[WORK TO BE COMPLETED] Among the entries below, how many lines contain the string "formed"? Only the number is wanted.

== THE DATA

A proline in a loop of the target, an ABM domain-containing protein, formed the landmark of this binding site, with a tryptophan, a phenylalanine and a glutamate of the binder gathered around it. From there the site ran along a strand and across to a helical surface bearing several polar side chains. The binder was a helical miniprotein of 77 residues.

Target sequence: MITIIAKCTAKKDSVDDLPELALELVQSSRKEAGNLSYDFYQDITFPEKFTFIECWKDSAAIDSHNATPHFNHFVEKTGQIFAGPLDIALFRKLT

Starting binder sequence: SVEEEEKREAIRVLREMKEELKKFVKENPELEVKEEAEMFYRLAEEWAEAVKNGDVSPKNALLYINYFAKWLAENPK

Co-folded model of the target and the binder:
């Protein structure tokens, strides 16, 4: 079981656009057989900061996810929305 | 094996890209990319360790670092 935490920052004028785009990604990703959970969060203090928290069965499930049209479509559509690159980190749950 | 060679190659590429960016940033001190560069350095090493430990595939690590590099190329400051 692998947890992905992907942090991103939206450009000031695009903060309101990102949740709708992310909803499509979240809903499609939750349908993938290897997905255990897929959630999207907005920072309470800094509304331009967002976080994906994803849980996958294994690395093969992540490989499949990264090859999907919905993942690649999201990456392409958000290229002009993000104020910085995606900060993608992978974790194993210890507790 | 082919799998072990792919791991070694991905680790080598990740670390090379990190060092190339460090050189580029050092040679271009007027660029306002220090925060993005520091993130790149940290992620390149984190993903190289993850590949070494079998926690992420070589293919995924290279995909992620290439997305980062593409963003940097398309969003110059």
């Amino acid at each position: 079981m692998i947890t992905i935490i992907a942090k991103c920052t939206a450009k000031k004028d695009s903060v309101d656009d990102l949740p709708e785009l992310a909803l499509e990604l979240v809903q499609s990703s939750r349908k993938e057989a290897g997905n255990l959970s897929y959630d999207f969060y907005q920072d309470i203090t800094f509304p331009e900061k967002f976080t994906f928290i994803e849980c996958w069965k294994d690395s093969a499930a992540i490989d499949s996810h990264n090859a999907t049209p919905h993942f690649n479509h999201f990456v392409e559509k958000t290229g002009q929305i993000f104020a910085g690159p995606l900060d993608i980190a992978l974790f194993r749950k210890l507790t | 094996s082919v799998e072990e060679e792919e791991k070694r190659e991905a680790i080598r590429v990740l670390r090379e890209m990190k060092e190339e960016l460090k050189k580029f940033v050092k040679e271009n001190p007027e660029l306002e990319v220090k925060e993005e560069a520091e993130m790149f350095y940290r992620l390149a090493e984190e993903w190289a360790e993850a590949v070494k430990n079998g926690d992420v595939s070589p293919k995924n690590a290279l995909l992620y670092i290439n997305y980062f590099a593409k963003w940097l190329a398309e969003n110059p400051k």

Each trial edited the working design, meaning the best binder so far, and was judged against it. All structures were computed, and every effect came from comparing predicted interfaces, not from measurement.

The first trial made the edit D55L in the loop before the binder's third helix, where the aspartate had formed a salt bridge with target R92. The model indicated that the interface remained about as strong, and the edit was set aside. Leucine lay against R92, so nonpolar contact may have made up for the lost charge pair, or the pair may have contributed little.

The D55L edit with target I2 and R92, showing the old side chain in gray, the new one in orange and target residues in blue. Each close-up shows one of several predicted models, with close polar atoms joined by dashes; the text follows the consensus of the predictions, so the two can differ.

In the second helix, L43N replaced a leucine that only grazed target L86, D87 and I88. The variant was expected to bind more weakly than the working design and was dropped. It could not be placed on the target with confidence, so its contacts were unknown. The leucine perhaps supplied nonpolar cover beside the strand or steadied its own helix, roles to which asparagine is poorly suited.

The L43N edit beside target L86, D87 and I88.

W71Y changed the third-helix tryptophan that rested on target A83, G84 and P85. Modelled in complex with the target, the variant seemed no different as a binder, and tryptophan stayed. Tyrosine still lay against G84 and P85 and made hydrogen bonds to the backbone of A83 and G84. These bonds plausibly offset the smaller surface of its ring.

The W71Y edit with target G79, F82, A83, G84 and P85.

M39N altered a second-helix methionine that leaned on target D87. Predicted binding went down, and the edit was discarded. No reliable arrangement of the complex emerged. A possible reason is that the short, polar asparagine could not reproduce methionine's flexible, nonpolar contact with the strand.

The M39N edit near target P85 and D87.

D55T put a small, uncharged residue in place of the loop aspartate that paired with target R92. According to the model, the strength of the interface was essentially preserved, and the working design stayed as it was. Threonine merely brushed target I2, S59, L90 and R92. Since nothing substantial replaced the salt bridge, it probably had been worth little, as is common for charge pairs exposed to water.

====

[OUTPUT FOR THIS TASK] 2